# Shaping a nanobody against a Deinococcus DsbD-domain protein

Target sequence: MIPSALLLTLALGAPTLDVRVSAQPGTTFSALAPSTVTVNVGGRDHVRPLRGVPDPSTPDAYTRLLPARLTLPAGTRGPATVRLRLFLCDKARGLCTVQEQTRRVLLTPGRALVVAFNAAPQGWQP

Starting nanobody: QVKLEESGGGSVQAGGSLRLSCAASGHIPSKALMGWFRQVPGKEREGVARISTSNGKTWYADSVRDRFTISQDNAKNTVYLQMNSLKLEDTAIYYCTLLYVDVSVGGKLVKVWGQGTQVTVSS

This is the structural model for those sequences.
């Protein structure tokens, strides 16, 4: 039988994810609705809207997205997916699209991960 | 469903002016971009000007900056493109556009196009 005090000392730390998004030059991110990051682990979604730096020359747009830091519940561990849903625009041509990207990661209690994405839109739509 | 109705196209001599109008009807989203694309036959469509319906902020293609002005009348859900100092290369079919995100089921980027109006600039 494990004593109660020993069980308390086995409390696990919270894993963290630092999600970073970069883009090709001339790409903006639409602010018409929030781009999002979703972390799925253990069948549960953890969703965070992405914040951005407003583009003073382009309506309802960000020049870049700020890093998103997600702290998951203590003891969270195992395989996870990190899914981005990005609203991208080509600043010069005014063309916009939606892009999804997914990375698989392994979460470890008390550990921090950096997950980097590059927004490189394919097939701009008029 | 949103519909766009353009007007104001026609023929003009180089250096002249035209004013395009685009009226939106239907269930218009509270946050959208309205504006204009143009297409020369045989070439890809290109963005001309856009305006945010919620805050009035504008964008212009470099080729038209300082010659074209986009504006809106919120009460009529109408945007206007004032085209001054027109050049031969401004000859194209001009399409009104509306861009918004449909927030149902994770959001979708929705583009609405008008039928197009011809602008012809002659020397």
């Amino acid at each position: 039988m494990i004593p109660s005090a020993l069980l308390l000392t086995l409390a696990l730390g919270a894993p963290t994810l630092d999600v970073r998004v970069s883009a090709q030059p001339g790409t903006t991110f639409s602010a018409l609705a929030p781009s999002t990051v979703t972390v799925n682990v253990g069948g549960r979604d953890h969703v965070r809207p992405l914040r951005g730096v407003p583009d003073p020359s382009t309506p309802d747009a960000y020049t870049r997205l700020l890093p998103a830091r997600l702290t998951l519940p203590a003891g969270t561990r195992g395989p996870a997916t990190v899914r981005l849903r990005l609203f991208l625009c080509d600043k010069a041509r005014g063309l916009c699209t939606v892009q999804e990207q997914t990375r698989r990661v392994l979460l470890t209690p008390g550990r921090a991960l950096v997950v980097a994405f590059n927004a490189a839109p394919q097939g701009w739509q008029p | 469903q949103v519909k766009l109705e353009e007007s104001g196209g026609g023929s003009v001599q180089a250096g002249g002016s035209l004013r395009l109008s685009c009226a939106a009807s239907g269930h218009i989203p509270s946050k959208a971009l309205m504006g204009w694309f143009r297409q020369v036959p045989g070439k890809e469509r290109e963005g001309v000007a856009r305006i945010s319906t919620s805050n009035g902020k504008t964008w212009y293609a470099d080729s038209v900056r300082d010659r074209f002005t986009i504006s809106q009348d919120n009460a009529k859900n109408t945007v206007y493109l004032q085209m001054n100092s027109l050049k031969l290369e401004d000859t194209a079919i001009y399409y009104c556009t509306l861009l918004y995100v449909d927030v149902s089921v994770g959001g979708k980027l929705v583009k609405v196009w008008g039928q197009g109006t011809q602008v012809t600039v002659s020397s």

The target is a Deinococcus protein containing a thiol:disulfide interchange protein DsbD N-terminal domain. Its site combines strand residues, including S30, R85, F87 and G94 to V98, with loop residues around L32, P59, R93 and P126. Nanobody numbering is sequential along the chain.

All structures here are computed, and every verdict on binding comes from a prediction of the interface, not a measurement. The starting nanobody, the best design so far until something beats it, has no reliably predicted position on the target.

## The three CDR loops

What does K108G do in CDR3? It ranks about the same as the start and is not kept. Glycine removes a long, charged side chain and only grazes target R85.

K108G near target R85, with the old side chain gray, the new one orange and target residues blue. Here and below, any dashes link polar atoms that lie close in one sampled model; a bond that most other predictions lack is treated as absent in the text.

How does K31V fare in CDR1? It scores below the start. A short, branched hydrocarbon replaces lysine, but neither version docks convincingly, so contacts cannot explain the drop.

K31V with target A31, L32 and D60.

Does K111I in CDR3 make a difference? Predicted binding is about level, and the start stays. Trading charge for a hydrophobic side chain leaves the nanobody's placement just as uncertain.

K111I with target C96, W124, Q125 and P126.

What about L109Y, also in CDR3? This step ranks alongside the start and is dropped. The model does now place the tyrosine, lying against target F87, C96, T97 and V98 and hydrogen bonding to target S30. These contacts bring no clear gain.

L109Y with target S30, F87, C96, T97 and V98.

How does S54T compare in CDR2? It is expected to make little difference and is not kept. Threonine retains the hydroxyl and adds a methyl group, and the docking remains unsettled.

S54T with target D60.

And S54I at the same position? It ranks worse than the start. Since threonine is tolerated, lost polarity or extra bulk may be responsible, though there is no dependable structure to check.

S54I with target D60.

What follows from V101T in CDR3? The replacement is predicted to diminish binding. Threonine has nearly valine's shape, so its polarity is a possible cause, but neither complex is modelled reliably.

═══

> ACTIVITY
The listing above has to be written out again in full, exactly as shown.

> WRITTEN REPLY
# Shaping a nanobody against a Deinococcus DsbD-domain protein

Target sequence: MIPSALLLTLALGAPTLDVRVSAQPGTTFSALAPSTVTVNVGGRDHVRPLRGVPDPSTPDAYTRLLPARLTLPAGTRGPATVRLRLFLCDKARGLCTVQEQTRRVLLTPGRALVVAFNAAPQGWQP

Starting nanobody: QVKLEESGGGSVQAGGSLRLSCAASGHIPSKALMGWFRQVPGKEREGVARISTSNGKTWYADSVRDRFTISQDNAKNTVYLQMNSLKLEDTAIYYCTLLYVDVSVGGKLVKVWGQGTQVTVSS

This is the structural model for those sequences.
């Protein structure tokens, strides 16, 4: 039988994810609705809207997205997916699209991960 | 469903002016971009000007900056493109556009196009 005090000392730390998004030059991110990051682990979604730096020359747009830091519940561990849903625009041509990207990661209690994405839109739509 | 109705196209001599109008009807989203694309036959469509319906902020293609002005009348859900100092290369079919995100089921980027109006600039 494990004593109660020993069980308390086995409390696990919270894993963290630092999600970073970069883009090709001339790409903006639409602010018409929030781009999002979703972390799925253990069948549960953890969703965070992405914040951005407003583009003073382009309506309802960000020049870049700020890093998103997600702290998951203590003891969270195992395989996870990190899914981005990005609203991208080509600043010069005014063309916009939606892009999804997914990375698989392994979460470890008390550990921090950096997950980097590059927004490189394919097939701009008029 | 949103519909766009353009007007104001026609023929003009180089250096002249035209004013395009685009009226939106239907269930218009509270946050959208309205504006204009143009297409020369045989070439890809290109963005001309856009305006945010919620805050009035504008964008212009470099080729038209300082010659074209986009504006809106919120009460009529109408945007206007004032085209001054027109050049031969401004000859194209001009399409009104509306861009918004449909927030149902994770959001979708929705583009609405008008039928197009011809602008012809002659020397």
């Amino acid at each position: 039988m494990i004593p109660s005090a020993l069980l308390l000392t086995l409390a696990l730390g919270a894993p963290t994810l630092d999600v970073r998004v970069s883009a090709q030059p001339g790409t903006t991110f639409s602010a018409l609705a929030p781009s999002t990051v979703t972390v799925n682990v253990g069948g549960r979604d953890h969703v965070r809207p992405l914040r951005g730096v407003p583009d003073p020359s382009t309506p309802d747009a960000y020049t870049r997205l700020l890093p998103a830091r997600l702290t998951l519940p203590a003891g969270t561990r195992g395989p996870a997916t990190v899914r981005l849903r990005l609203f991208l625009c080509d600043k010069a041509r005014g063309l916009c699209t939606v892009q999804e990207q997914t990375r698989r990661v392994l979460l470890t209690p008390g550990r921090a991960l950096v997950v980097a994405f590059n927004a490189a839109p394919q097939g701009w739509q008029p | 469903q949103v519909k766009l109705e353009e007007s104001g196209g026609g023929s003009v001599q180089a250096g002249g002016s035209l004013r395009l109008s685009c009226a939106a009807s239907g269930h218009i989203p509270s946050k959208a971009l309205m504006g204009w694309f143009r297409q020369v036959p045989g070439k890809e469509r290109e963005g001309v000007a856009r305006i945010s319906t919620s805050n009035g902020k504008t964008w212009y293609a470099d080729s038209v900056r300082d010659r074209f002005t986009i504006s809106q009348d919120n009460a009529k859900n109408t945007v206007y493109l004032q085209m001054n100092s027109l050049k031969l290369e401004d000859t194209a079919i001009y399409y009104c556009t509306l861009l918004y995100v449909d927030v149902s089921v994770g959001g979708k980027l929705v583009k609405v196009w008008g039928q197009g109006t011809q602008v012809t600039v002659s020397s």

The target is a Deinococcus protein containing a thiol:disulfide interchange protein DsbD N-terminal domain. Its site combines strand residues, including S30, R85, F87 and G94 to V98, with loop residues around L32, P59, R93 and P126. Nanobody numbering is sequential along the chain.

All structures here are computed, and every verdict on binding comes from a prediction of the interface, not a measurement. The starting nanobody, the best design so far until something beats it, has no reliably predicted position on the target.

## The three CDR loops

What does K108G do in CDR3? It ranks about the same as the start and is not kept. Glycine removes a long, charged side chain and only grazes target R85.

K108G near target R85, with the old side chain gray, the new one orange and target residues blue. Here and below, any dashes link polar atoms that lie close in one sampled model; a bond that most other predictions lack is treated as absent in the text.

How does K31V fare in CDR1? It scores below the start. A short, branched hydrocarbon replaces lysine, but neither version docks convincingly, so contacts cannot explain the drop.

K31V with target A31, L32 and D60.

Does K111I in CDR3 make a difference? Predicted binding is about level, and the start stays. Trading charge for a hydrophobic side chain leaves the nanobody's placement just as uncertain.

K111I with target C96, W124, Q125 and P126.

What about L109Y, also in CDR3? This step ranks alongside the start and is dropped. The model does now place the tyrosine, lying against target F87, C96, T97 and V98 and hydrogen bonding to target S30. These contacts bring no clear gain.

L109Y with target S30, F87, C96, T97 and V98.

How does S54T compare in CDR2? It is expected to make little difference and is not kept. Threonine retains the hydroxyl and adds a methyl group, and the docking remains unsettled.

S54T with target D60.

And S54I at the same position? It ranks worse than the start. Since threonine is tolerated, lost polarity or extra bulk may be responsible, though there is no dependable structure to check.

S54I with target D60.

What follows from V101T in CDR3? The replacement is predicted to diminish binding. Threonine has nearly valine's shape, so its polarity is a possible cause, but neither complex is modelled reliably.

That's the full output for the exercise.